* Problem description:
Each line of the entries that mentions the string "design" needs to be reported.

* Material for the task:

□ □ □ □

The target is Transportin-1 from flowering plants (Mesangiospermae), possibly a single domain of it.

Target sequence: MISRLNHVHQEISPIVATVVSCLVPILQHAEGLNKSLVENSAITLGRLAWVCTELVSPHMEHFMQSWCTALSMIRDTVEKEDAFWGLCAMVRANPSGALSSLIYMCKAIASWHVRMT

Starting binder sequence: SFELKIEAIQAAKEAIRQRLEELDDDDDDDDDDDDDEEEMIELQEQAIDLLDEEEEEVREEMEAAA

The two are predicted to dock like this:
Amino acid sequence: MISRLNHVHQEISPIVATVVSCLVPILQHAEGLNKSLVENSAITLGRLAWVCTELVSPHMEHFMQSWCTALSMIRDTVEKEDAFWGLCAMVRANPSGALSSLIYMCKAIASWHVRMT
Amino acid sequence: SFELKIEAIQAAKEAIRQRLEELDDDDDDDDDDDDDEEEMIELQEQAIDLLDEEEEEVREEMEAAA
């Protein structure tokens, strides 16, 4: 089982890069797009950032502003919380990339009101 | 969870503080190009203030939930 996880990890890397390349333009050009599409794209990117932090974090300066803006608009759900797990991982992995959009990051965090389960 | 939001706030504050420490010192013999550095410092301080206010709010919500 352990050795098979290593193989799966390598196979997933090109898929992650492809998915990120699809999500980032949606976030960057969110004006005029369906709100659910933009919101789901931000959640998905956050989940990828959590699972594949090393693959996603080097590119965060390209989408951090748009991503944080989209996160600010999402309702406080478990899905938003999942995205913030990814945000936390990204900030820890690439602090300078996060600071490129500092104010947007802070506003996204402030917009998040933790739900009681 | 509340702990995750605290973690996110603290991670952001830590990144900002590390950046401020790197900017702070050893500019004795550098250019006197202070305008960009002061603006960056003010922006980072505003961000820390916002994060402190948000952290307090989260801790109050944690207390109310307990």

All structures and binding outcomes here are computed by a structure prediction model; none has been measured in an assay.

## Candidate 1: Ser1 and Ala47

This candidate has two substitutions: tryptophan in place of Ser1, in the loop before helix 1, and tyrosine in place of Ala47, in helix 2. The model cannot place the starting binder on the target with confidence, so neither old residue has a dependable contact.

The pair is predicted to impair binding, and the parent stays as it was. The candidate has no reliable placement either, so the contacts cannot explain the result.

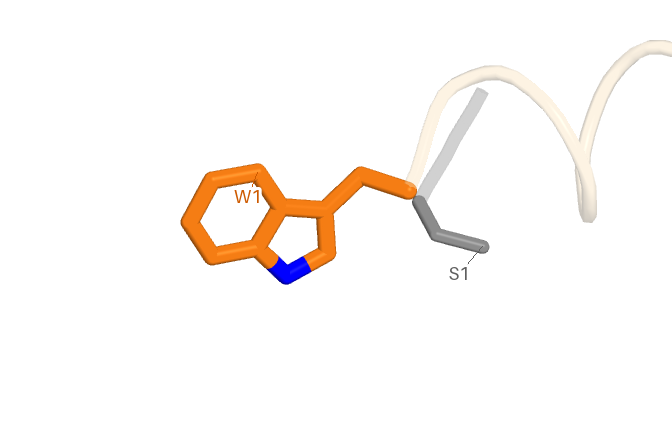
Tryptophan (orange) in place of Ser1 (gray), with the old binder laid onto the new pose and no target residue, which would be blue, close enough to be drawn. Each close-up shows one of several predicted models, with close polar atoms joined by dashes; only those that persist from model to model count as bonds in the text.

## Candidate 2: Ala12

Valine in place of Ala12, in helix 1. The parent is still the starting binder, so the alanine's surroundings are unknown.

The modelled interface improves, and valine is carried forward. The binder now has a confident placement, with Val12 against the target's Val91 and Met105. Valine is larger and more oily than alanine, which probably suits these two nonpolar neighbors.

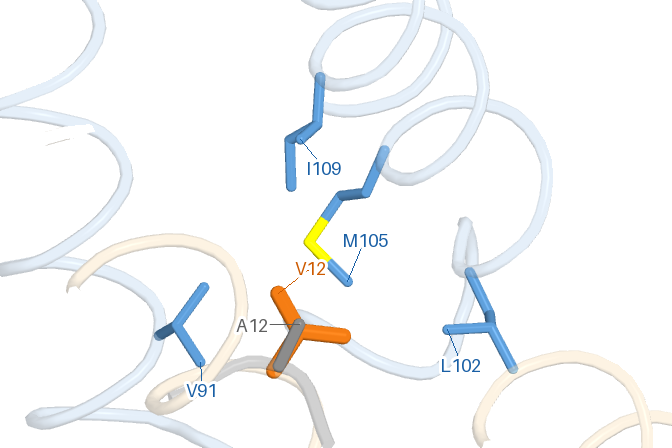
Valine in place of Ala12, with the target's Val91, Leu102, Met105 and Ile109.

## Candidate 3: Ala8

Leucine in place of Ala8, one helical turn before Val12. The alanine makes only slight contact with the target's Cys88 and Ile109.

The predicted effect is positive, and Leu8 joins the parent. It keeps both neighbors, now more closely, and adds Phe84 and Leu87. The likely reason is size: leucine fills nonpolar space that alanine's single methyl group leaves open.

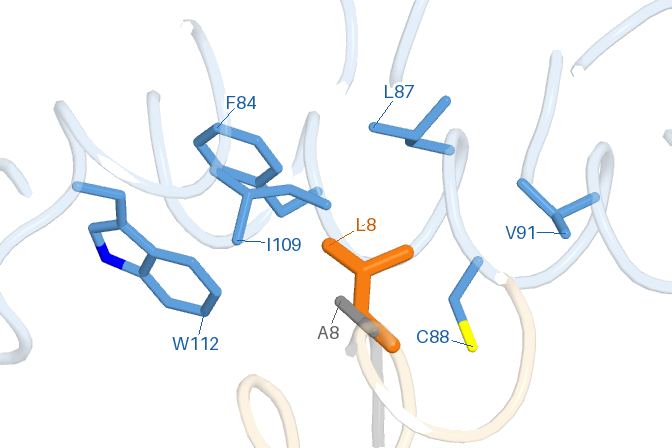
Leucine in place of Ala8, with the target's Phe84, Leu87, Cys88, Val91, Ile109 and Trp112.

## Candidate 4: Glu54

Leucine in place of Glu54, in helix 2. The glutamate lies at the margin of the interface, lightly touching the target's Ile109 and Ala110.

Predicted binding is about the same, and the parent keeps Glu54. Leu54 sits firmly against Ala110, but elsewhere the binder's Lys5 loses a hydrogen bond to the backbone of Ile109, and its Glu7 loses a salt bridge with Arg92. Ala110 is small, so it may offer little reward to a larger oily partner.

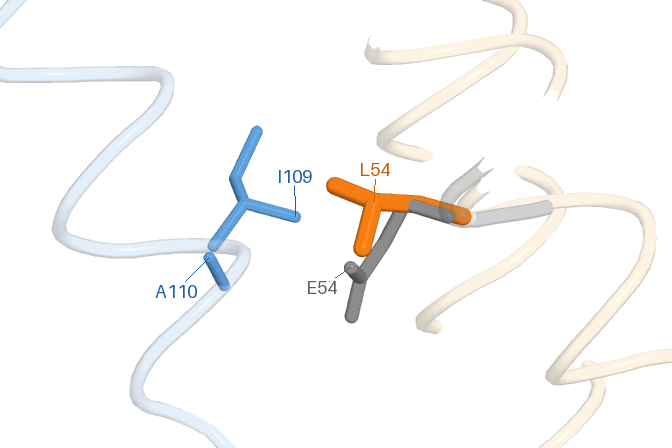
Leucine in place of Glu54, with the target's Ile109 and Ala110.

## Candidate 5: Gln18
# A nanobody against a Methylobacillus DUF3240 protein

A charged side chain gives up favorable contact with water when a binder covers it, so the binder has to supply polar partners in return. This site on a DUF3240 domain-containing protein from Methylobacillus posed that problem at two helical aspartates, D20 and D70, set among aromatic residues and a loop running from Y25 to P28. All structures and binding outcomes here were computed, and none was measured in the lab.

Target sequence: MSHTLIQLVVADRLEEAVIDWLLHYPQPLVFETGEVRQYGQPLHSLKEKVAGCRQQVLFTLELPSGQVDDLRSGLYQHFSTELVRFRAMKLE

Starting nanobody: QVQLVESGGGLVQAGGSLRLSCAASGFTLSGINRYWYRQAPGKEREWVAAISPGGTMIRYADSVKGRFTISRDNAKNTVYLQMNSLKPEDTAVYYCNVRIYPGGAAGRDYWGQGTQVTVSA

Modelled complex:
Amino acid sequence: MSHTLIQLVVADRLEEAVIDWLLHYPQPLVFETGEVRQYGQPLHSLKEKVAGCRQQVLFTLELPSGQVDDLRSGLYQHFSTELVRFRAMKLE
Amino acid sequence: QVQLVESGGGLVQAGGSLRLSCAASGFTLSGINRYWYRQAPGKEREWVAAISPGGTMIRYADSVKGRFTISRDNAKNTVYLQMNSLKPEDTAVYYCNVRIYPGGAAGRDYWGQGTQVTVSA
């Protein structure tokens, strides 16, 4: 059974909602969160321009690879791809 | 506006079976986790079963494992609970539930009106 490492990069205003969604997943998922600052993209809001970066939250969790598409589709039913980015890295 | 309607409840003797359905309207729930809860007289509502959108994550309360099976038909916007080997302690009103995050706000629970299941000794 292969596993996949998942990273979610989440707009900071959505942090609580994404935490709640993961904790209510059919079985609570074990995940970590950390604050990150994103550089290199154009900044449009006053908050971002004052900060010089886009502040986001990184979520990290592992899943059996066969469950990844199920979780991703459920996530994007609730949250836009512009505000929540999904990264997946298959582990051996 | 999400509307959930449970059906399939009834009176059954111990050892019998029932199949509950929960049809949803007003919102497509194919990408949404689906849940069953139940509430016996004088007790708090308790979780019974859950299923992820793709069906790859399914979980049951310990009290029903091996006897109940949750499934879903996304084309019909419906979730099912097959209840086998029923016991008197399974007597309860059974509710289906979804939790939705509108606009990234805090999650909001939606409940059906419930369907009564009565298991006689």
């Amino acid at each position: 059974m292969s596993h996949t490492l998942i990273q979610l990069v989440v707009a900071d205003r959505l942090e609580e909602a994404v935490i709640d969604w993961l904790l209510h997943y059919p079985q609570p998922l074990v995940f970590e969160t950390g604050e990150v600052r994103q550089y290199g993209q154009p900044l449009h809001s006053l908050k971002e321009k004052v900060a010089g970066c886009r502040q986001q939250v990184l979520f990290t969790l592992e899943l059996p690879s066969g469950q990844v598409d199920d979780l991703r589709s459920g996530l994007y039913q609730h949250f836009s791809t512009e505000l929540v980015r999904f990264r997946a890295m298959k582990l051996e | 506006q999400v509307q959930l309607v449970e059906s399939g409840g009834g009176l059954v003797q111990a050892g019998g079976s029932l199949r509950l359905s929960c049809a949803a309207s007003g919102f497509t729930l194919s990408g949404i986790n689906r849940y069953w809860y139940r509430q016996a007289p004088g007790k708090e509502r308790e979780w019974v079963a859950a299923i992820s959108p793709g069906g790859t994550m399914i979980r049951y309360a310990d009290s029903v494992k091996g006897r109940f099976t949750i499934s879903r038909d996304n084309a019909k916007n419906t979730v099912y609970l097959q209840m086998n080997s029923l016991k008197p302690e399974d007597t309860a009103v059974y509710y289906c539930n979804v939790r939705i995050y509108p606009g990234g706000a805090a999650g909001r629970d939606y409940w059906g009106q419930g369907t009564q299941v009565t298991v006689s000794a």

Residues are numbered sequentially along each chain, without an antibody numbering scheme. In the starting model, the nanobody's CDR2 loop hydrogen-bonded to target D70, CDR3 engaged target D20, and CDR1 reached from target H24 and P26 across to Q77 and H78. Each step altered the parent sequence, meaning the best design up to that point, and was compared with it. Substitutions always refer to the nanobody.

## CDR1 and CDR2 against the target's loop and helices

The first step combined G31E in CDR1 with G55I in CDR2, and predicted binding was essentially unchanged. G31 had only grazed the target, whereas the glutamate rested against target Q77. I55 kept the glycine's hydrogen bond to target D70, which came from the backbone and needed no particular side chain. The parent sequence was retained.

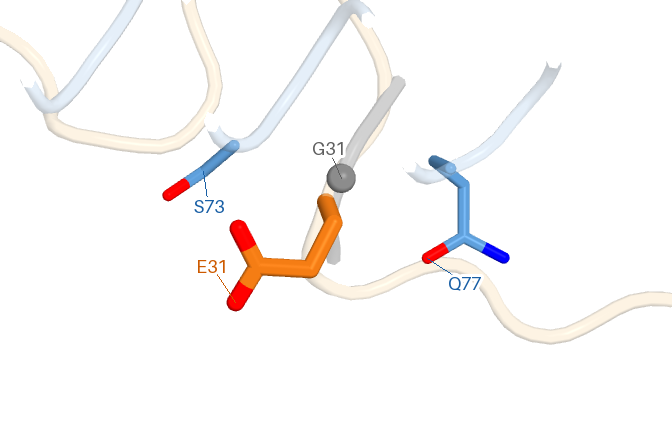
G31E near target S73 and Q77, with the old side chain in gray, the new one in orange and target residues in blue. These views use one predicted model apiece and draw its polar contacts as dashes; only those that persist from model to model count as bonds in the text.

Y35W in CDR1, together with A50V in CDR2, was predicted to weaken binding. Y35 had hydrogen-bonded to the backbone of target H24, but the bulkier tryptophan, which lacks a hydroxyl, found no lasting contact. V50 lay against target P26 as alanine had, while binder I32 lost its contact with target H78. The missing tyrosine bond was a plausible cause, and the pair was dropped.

□ □ □ □

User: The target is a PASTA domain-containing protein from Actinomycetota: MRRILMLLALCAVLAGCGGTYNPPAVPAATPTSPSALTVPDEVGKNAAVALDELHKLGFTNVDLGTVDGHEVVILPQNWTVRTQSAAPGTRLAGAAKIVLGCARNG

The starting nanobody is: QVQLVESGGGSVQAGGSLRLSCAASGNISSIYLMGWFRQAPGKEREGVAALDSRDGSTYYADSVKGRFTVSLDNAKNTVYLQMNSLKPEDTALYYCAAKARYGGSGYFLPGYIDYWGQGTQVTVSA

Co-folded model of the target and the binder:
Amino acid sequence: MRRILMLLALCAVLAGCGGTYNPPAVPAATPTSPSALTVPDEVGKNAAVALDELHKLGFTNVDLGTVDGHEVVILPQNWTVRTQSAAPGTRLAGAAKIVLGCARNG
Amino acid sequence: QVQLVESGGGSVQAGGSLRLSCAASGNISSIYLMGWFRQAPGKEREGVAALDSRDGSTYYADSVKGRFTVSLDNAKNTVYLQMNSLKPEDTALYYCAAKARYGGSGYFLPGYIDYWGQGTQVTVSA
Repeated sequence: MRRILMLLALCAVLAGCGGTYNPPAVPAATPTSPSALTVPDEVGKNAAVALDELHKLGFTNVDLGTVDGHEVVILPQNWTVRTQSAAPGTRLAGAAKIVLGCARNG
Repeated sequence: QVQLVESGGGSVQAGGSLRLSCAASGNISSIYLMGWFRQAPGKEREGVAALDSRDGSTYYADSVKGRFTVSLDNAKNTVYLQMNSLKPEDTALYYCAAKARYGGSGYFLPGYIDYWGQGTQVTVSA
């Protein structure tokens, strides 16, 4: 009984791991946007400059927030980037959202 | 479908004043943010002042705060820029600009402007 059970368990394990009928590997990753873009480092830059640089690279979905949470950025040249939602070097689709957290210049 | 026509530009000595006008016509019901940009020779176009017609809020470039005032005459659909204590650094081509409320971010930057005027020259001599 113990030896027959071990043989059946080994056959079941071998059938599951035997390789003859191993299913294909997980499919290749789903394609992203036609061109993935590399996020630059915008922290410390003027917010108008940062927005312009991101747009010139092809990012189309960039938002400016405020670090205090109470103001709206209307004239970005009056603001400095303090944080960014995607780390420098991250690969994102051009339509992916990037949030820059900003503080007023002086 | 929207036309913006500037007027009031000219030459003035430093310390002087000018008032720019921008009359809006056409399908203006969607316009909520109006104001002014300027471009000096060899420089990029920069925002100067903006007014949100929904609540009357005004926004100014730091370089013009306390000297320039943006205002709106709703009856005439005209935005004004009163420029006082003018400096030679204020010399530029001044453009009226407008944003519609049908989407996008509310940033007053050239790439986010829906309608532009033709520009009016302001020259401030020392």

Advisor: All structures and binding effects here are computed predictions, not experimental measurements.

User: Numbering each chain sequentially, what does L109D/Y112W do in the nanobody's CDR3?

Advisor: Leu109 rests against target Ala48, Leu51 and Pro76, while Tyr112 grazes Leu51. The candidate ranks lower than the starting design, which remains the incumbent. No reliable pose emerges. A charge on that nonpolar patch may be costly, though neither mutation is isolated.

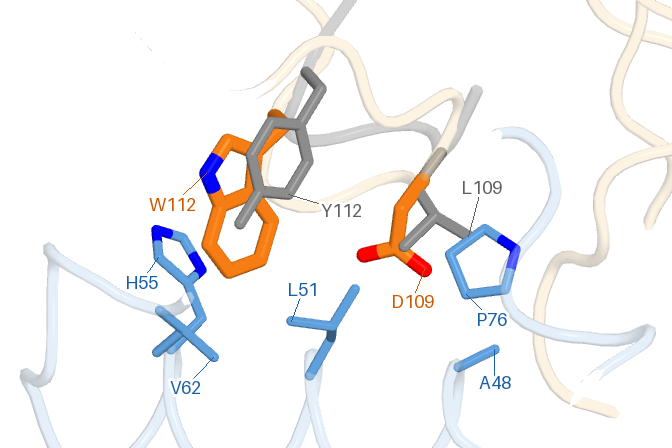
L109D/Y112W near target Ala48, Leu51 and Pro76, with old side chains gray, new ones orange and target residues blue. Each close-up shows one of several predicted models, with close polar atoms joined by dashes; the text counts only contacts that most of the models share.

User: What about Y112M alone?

□ □ □ □

* Solution to this task:
Residues are numbered sequentially along each chain, without an antibody numbering scheme. In the starting model, the nanobody's CDR2 loop hydrogen-bonded to target D70, CDR3 engaged target D20, and CDR1 reached from target H24 and P26 across to Q77 and H78. Each step altered the parent sequence, meaning the best design up to that point, and was compared with it. Substitutions always refer to the nanobody.
Advisor: Leu109 rests against target Ala48, Leu51 and Pro76, while Tyr112 grazes Leu51. The candidate ranks lower than the starting design, which remains the incumbent. No reliable pose emerges. A charge on that nonpolar patch may be costly, though neither mutation is isolated.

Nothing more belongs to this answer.